After considering the responses to Professor Dumm’s piece, “The Elephant in the Room,” on-line and in The Student (Feb 13 and Feb 20 issues), I am struck that, for a “reading” college, so many students, administrators, faculty members and alumni seemed to have eschewed critical reading skills in order to excoriate sternly and emotionally the attitudes of a respected member of the community. We may not agree with our critics, but we should at least treat them honorably.

False analogies, character attacks, disingenuous expressions of “sadness” and “disappointment,” accusations of insensitivity, vituperation, selective analysis, questioning of motives: all of these are devices of rhetorical discourse that we try to teach our students to challenge. Yet, if one studies the responses to the article, it would seem that critical reading is not a skill as widely shared by the College community as I had thought.
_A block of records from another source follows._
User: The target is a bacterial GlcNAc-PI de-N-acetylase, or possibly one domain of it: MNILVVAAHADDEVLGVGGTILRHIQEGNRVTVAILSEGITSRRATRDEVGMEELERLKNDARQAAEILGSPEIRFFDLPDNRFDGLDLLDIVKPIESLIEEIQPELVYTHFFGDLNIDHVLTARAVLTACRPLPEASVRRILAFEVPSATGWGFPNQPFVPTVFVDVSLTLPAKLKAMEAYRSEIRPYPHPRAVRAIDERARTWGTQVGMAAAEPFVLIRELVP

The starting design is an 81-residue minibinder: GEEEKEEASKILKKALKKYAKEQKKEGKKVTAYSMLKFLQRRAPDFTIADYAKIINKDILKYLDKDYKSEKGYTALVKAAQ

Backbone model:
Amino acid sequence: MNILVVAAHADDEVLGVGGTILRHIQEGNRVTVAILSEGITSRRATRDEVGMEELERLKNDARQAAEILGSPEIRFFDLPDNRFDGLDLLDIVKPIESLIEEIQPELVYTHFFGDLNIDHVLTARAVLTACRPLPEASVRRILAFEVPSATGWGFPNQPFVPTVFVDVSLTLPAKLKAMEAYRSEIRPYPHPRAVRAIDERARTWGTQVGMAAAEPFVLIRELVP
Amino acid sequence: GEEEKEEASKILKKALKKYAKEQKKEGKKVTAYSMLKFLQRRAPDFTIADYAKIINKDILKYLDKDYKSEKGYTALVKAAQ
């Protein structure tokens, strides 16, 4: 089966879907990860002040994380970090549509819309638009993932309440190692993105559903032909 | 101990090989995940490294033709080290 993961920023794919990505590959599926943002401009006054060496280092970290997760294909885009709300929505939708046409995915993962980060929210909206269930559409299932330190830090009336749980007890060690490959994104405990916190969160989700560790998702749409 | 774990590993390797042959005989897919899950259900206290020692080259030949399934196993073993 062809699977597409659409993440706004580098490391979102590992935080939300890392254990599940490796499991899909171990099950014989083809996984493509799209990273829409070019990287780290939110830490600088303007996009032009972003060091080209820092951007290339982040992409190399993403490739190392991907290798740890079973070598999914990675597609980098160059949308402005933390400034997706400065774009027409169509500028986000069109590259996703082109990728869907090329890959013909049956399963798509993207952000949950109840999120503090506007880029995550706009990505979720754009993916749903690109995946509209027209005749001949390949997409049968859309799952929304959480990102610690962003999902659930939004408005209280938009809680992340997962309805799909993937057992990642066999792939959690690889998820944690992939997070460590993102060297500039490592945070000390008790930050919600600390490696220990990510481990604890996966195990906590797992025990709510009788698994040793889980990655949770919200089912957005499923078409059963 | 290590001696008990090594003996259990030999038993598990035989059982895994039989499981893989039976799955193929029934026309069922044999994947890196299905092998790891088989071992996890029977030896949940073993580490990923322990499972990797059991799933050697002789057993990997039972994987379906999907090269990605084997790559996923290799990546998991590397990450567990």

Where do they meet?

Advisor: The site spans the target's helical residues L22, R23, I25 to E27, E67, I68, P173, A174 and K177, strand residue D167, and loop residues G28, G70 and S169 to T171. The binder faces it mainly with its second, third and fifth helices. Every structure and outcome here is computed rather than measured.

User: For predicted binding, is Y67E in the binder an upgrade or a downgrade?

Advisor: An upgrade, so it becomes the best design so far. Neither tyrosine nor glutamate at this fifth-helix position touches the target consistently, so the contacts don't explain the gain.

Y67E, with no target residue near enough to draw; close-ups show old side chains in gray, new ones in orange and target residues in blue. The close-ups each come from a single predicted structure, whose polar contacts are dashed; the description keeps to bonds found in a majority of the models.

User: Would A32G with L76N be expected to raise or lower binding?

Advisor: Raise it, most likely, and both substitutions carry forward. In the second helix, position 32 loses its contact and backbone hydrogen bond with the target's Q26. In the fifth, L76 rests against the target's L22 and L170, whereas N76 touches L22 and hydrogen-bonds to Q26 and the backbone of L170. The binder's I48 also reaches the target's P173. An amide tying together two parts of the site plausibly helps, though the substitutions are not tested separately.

Professor Dumm raises three key points in his article: why didn’t the SOCSM look more probingly into an aspect of our culture that may, just may, have a relationship with sexual violence? Why did the Committee apparently dismiss any further examination of that question? And, given that he had no ready answer, he offered a suggestion, one that many found offensive: is it perhaps because of the importance of athletics to the image of the College, especially among alumni?
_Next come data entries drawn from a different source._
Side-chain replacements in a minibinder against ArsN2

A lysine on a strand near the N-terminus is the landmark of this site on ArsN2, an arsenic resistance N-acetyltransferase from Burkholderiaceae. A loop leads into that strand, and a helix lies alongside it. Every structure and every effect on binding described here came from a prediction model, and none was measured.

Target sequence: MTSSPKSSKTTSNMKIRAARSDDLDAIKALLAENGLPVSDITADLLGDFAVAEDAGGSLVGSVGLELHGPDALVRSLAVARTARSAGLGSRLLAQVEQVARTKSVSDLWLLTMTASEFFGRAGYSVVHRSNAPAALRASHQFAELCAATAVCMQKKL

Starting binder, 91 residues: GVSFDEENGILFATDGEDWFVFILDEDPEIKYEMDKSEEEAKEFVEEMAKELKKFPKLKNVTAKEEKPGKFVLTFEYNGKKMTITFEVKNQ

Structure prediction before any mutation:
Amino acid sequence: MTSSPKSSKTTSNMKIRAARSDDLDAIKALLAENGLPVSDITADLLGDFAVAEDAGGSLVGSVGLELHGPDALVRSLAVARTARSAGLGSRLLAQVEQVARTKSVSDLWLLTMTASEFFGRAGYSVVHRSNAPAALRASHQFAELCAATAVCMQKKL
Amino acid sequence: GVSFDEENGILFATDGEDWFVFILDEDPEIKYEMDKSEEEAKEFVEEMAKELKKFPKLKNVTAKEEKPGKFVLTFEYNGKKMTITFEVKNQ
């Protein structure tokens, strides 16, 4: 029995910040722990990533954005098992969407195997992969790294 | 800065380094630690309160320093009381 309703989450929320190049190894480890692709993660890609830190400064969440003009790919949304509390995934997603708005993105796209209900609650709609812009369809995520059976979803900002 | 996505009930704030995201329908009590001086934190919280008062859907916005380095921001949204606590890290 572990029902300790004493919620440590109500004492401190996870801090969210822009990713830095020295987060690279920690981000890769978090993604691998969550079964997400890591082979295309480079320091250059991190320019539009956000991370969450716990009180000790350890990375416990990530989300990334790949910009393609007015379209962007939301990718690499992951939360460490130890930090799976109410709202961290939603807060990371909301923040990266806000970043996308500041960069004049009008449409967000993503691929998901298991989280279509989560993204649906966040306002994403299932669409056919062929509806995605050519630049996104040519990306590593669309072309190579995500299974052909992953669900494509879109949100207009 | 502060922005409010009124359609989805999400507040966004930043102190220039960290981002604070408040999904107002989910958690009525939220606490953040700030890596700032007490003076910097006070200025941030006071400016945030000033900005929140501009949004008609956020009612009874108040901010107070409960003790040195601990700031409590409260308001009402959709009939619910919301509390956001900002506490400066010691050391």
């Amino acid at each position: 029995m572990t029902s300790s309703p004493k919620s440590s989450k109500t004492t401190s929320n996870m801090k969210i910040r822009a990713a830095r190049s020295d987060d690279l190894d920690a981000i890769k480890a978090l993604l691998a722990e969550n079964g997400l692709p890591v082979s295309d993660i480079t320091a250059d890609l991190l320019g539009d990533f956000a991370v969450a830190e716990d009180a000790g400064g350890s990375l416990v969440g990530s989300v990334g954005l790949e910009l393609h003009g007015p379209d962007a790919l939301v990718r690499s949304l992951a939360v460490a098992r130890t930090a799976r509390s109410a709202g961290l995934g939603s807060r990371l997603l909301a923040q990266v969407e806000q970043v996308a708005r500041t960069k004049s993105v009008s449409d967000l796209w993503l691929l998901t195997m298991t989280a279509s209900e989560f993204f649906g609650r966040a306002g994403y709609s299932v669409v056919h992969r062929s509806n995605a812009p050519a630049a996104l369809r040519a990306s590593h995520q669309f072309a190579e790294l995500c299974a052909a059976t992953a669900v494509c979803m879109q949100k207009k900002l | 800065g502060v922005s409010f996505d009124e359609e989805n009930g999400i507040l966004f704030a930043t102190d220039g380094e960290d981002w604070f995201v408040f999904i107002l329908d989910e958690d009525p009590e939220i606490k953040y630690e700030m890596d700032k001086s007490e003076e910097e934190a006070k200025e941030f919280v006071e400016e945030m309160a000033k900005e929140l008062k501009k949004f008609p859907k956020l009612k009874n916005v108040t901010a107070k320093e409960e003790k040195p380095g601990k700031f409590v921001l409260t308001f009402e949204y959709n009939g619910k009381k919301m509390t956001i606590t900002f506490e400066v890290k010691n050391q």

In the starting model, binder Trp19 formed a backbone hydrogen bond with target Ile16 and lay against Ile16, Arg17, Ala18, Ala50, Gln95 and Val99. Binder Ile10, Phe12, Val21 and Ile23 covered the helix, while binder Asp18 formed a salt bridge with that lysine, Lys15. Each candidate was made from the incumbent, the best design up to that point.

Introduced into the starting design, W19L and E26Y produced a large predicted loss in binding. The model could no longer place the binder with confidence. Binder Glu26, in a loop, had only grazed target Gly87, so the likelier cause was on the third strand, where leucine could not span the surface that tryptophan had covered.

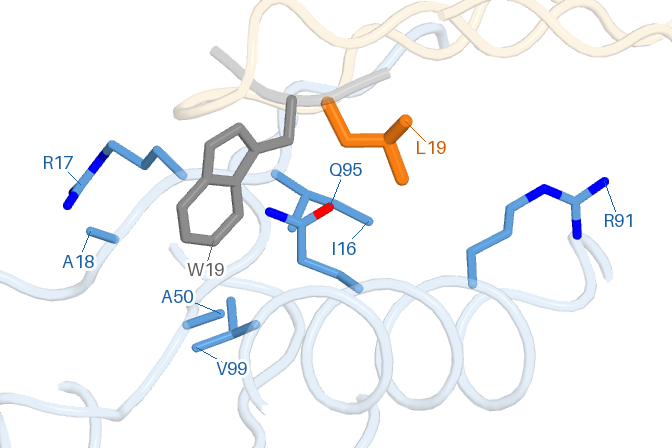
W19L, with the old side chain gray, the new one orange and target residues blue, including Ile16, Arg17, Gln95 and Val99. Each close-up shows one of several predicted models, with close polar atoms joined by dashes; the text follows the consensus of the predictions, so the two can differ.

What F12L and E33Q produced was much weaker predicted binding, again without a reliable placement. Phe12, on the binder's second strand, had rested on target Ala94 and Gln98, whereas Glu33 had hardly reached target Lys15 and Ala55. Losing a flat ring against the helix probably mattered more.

That’s it. He does not attack athletes or their sports. He does not state or imply that athletes are bad students. He certainly does not suggest that student athletes are disreputable individuals. Nor does he criticize coaches or our athletic programs, including football. He simply raises questions.
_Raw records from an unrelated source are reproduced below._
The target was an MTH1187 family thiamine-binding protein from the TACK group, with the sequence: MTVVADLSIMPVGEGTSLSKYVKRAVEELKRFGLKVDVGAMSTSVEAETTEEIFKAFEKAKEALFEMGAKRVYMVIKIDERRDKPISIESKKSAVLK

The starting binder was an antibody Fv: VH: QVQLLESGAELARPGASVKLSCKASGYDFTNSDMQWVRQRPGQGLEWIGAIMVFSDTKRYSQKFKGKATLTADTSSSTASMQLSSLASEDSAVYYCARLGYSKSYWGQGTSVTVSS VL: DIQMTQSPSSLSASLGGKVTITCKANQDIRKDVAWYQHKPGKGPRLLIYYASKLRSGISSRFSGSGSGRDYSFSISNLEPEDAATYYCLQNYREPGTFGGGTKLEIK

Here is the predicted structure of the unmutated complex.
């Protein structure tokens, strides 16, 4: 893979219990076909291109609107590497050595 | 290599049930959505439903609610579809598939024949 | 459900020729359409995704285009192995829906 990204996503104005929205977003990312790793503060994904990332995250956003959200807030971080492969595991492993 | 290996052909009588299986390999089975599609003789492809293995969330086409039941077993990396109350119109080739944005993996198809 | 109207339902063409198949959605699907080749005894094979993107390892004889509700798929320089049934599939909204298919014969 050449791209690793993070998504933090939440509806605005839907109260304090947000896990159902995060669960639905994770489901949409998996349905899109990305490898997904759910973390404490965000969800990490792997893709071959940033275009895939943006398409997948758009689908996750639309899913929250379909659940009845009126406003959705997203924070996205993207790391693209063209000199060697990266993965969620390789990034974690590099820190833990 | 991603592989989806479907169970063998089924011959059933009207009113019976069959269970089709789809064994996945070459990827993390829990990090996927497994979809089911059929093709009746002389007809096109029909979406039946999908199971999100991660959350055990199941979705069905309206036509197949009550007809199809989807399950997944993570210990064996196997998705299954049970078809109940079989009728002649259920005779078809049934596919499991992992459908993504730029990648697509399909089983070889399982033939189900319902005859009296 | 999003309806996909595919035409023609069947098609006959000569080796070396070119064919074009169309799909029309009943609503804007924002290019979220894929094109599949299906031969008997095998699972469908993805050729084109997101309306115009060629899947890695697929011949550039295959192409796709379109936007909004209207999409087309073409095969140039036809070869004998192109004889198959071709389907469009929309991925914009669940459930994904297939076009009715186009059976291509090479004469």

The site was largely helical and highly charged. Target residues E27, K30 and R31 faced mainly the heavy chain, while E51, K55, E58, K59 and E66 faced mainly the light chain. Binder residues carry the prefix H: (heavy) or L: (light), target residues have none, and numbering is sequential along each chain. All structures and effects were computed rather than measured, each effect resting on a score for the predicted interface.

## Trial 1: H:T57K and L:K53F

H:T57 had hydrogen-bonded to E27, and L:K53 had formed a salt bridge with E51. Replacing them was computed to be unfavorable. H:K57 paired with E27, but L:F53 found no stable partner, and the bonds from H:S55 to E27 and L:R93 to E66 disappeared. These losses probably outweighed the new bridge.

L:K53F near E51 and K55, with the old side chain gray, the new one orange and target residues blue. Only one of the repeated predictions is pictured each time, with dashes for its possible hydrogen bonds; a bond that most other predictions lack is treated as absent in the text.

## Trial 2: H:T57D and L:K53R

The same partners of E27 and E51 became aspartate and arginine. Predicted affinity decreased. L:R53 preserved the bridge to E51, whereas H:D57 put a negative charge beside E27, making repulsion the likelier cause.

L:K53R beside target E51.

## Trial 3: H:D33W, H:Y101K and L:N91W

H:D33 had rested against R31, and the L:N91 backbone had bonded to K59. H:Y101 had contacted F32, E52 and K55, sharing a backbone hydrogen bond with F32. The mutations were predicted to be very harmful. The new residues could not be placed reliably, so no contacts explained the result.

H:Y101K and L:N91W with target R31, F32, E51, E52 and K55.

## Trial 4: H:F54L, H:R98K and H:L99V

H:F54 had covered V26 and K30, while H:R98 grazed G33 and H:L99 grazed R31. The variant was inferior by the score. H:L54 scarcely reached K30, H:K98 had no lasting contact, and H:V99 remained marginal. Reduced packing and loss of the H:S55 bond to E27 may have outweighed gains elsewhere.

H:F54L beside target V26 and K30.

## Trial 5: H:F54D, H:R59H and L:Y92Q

Suppose that, in our classes, every time they brought up an unpleasant topic, our students were attacked this casually, with so much foggy misinformation, so much sarcasm and insult, and so much disdain. What kind of “teaching” college would we be then?

Can we not agree that to raise a sensitive and controversial issue does not imply a bad character, a prejudiced teacher or hidden motives?

Is there a safe haven where sensitive aspects of our campus culture can be freely discussed with frankness, yet good will?

At least, we can still call ourselves the “singing” college.